## [Task requirements]
Starting with the first line and ending with the line that holds "A surface that", repeat the material exactly.
# # # # #
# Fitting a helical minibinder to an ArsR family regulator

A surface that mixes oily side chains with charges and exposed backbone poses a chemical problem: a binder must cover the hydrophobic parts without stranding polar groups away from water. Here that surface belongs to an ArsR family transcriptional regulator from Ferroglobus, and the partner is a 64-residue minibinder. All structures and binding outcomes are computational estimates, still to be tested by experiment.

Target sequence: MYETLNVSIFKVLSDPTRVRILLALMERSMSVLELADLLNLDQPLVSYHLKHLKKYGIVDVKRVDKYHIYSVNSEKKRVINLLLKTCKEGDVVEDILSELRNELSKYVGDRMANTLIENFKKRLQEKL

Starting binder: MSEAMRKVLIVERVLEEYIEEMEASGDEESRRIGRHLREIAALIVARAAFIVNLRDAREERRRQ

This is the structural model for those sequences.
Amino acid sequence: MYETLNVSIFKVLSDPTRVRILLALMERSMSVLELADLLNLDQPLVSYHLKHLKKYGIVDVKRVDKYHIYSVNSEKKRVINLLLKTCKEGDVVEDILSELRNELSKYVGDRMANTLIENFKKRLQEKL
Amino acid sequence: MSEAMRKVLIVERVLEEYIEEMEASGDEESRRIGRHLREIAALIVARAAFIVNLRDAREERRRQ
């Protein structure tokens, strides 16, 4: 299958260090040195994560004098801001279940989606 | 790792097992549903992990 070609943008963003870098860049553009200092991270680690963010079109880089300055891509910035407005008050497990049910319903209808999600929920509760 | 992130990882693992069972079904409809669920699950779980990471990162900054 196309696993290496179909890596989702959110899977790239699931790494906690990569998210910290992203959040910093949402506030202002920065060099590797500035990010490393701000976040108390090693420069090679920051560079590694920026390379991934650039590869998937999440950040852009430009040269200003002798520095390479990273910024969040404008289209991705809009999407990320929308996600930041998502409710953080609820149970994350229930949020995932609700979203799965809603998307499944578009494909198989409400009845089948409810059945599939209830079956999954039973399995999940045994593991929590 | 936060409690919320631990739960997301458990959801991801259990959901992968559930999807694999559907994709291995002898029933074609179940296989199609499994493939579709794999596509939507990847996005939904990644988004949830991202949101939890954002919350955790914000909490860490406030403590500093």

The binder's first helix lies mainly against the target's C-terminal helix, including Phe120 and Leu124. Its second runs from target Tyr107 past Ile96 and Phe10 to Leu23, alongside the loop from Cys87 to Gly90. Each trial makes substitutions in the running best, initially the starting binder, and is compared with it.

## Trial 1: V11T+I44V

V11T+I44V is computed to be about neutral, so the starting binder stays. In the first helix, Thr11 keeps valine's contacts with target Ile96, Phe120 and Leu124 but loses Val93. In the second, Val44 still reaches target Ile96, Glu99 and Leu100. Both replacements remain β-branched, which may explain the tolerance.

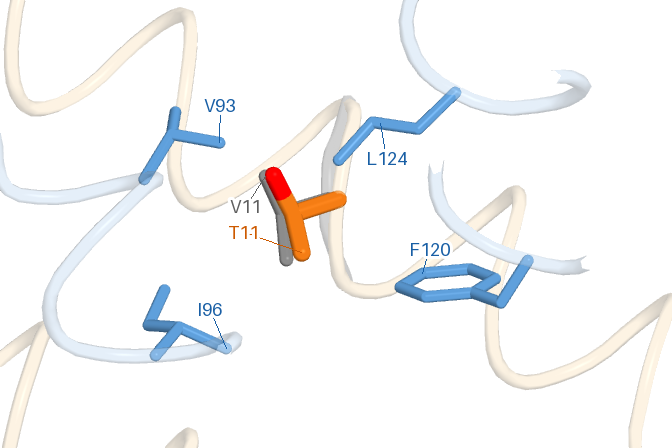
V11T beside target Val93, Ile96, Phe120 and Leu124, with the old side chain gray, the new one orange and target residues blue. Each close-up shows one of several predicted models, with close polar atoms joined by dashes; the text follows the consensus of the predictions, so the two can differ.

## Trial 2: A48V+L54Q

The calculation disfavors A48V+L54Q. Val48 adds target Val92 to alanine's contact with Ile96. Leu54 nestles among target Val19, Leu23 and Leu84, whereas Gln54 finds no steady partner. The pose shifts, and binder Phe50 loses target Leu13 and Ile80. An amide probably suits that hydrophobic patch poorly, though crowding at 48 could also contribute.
# # # # #
## [Exercise response]
# Fitting a helical minibinder to an ArsR family regulator

A surface that mixes oily side chains with charges and exposed backbone poses a chemical problem: a binder must cover the hydrophobic parts without stranding polar groups away from water. Here that surface belongs to an ArsR family transcriptional regulator from Ferroglobus, and the partner is a 64-residue minibinder. All structures and binding outcomes are computational estimates, still to be tested by experiment.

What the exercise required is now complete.